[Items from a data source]
--- --- ---
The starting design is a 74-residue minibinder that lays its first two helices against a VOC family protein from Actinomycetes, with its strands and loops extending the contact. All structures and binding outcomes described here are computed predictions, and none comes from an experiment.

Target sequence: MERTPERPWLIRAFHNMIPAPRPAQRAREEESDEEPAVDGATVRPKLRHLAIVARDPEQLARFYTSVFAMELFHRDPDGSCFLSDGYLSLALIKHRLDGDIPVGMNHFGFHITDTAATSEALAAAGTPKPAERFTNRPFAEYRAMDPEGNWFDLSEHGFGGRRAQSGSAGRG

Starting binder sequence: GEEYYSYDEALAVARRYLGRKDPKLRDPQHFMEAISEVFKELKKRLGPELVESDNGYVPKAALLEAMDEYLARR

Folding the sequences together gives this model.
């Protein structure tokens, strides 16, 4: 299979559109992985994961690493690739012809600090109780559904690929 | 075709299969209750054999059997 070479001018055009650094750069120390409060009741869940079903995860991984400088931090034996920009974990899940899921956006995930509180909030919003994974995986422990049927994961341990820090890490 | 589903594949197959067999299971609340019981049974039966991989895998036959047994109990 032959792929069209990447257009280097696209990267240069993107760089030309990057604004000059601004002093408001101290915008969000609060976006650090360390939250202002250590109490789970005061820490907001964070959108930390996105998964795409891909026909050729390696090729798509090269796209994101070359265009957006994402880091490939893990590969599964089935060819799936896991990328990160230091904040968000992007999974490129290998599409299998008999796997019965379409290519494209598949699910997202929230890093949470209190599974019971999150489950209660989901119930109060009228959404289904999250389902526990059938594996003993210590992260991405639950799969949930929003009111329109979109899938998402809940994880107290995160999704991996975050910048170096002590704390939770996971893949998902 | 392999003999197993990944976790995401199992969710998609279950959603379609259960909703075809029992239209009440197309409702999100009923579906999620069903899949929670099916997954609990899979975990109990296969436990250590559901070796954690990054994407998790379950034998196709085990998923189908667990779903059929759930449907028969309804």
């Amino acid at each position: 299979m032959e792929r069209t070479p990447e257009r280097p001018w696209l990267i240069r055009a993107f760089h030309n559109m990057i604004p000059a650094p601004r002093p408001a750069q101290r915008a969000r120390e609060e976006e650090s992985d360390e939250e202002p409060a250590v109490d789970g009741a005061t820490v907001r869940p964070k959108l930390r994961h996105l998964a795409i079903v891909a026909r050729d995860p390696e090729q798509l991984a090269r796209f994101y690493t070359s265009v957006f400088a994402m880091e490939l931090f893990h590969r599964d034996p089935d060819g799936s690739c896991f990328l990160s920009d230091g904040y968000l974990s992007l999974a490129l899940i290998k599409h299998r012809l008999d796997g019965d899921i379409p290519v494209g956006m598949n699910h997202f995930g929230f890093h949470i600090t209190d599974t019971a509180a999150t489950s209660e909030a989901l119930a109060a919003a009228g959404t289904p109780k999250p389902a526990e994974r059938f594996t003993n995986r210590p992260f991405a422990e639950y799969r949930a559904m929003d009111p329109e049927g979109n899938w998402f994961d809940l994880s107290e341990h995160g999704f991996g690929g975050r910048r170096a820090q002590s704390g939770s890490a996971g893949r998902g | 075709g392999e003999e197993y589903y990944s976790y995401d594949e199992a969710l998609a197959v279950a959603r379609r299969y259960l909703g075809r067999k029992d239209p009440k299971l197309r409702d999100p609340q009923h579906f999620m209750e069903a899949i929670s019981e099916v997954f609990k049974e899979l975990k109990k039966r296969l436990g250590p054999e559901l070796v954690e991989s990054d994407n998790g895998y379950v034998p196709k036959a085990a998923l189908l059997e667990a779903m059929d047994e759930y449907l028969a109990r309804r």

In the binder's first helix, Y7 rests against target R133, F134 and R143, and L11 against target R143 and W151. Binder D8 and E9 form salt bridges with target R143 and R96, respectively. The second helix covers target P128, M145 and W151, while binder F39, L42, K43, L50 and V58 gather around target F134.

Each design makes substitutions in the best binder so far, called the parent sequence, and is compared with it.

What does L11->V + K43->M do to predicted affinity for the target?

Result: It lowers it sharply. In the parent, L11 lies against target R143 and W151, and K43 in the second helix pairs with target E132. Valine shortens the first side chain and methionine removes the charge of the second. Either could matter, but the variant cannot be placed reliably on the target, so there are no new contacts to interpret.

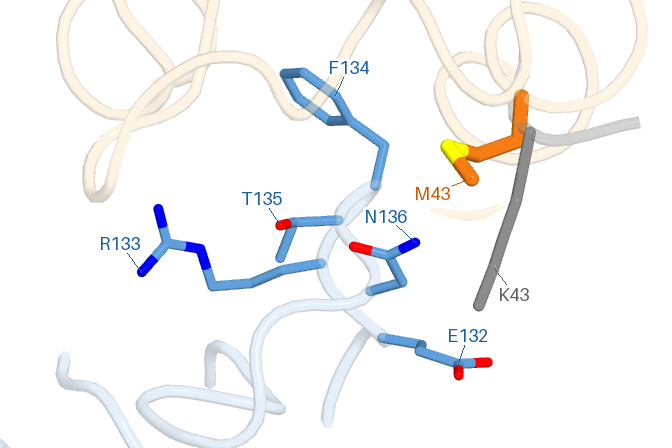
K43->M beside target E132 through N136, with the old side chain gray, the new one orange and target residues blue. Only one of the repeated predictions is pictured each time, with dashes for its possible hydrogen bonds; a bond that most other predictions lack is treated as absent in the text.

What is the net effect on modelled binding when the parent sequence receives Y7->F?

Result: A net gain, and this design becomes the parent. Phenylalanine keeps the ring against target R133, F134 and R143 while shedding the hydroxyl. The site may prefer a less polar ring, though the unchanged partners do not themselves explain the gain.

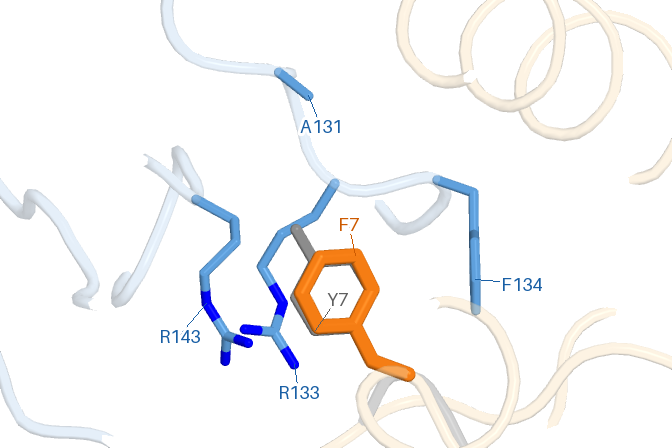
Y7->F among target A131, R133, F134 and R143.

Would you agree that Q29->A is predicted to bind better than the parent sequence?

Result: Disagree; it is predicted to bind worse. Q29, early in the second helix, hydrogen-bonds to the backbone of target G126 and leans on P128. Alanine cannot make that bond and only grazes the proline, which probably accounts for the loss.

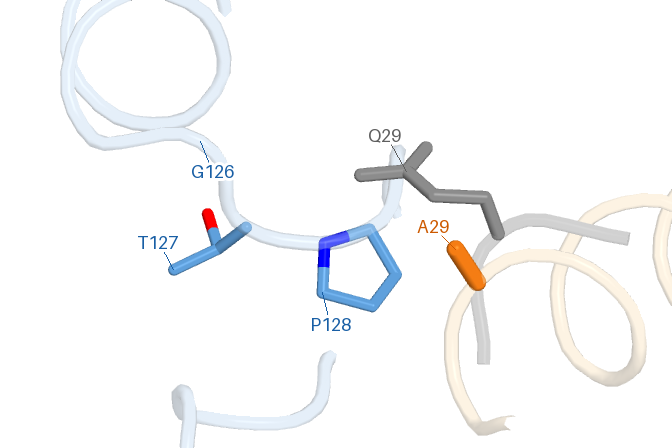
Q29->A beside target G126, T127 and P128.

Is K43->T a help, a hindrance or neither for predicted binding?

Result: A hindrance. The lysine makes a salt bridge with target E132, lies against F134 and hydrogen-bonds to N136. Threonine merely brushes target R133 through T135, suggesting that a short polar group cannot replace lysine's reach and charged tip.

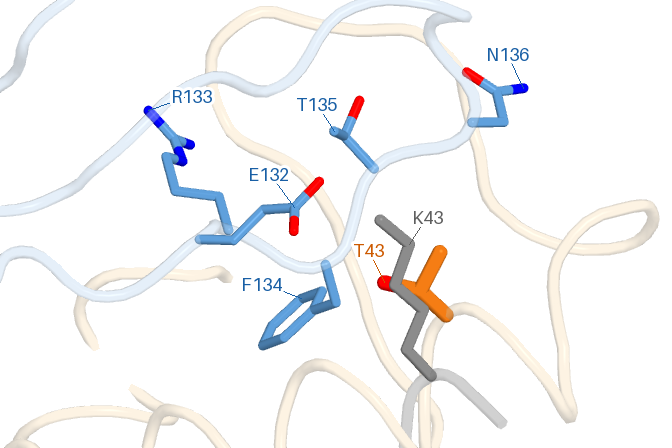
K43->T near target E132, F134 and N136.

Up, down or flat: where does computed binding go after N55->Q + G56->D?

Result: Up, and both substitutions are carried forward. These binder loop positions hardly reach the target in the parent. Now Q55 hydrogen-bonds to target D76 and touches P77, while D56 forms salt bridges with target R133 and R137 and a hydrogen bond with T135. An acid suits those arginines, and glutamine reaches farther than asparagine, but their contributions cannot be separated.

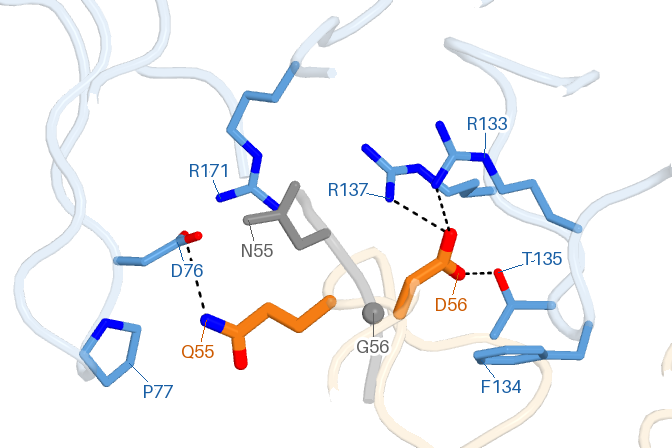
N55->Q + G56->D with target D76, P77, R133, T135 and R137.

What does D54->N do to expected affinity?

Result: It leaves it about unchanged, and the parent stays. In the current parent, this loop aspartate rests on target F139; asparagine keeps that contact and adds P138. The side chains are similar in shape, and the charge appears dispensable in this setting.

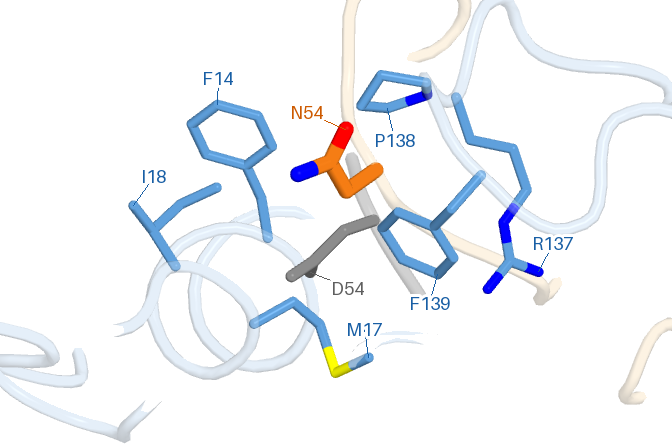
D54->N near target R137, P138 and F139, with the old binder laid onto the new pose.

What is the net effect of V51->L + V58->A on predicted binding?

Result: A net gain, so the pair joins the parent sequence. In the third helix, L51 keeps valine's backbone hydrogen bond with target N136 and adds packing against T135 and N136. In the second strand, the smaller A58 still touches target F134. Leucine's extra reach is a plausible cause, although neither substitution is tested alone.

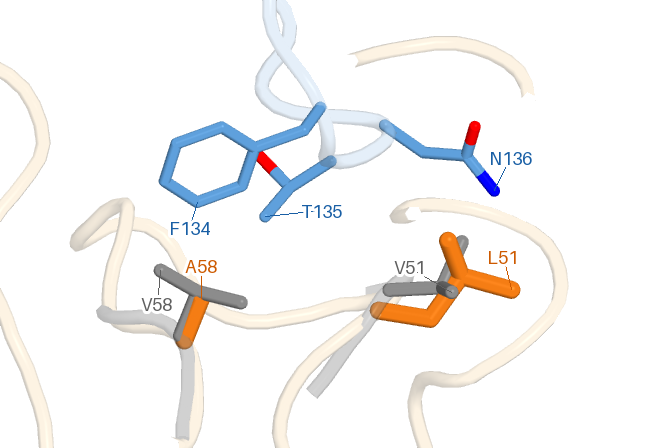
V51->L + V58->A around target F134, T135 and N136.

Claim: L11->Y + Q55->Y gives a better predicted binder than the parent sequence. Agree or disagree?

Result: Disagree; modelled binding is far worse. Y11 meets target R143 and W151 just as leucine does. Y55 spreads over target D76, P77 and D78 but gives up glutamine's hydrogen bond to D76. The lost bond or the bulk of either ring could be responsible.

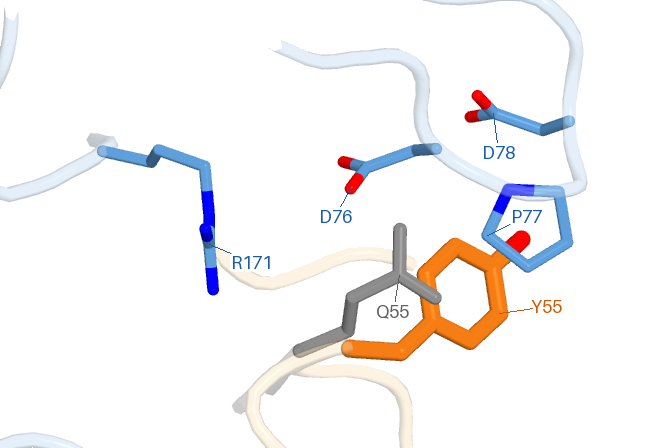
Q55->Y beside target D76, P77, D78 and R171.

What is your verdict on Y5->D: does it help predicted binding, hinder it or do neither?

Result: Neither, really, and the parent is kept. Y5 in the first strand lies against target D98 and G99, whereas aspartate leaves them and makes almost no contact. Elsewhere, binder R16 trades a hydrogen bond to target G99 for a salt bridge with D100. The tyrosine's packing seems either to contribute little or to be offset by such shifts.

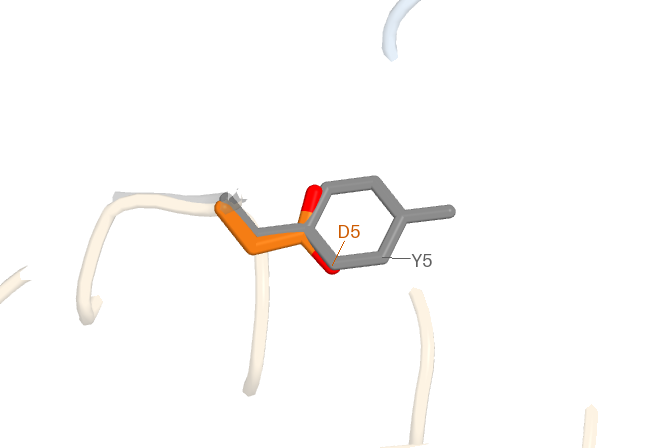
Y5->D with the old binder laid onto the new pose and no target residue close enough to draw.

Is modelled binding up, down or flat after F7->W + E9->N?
--- --- ---
**TASK STATEMENT:**
The answer must consist of every line above that holds the string "rests", copied exactly.

**RESULT FOR THIS TASK:**
In the binder's first helix, Y7 rests against target R133, F134 and R143, and L11 against target R143 and W151. Binder D8 and E9 form salt bridges with target R143 and R96, respectively. The second helix covers target P128, M145 and W151, while binder F39, L42, K43, L50 and V58 gather around target F134.
Result: It leaves it about unchanged, and the parent stays. In the current parent, this loop aspartate rests on target F139; asparagine keeps that contact and adds P138. The side chains are similar in shape, and the charge appears dispensable in this setting.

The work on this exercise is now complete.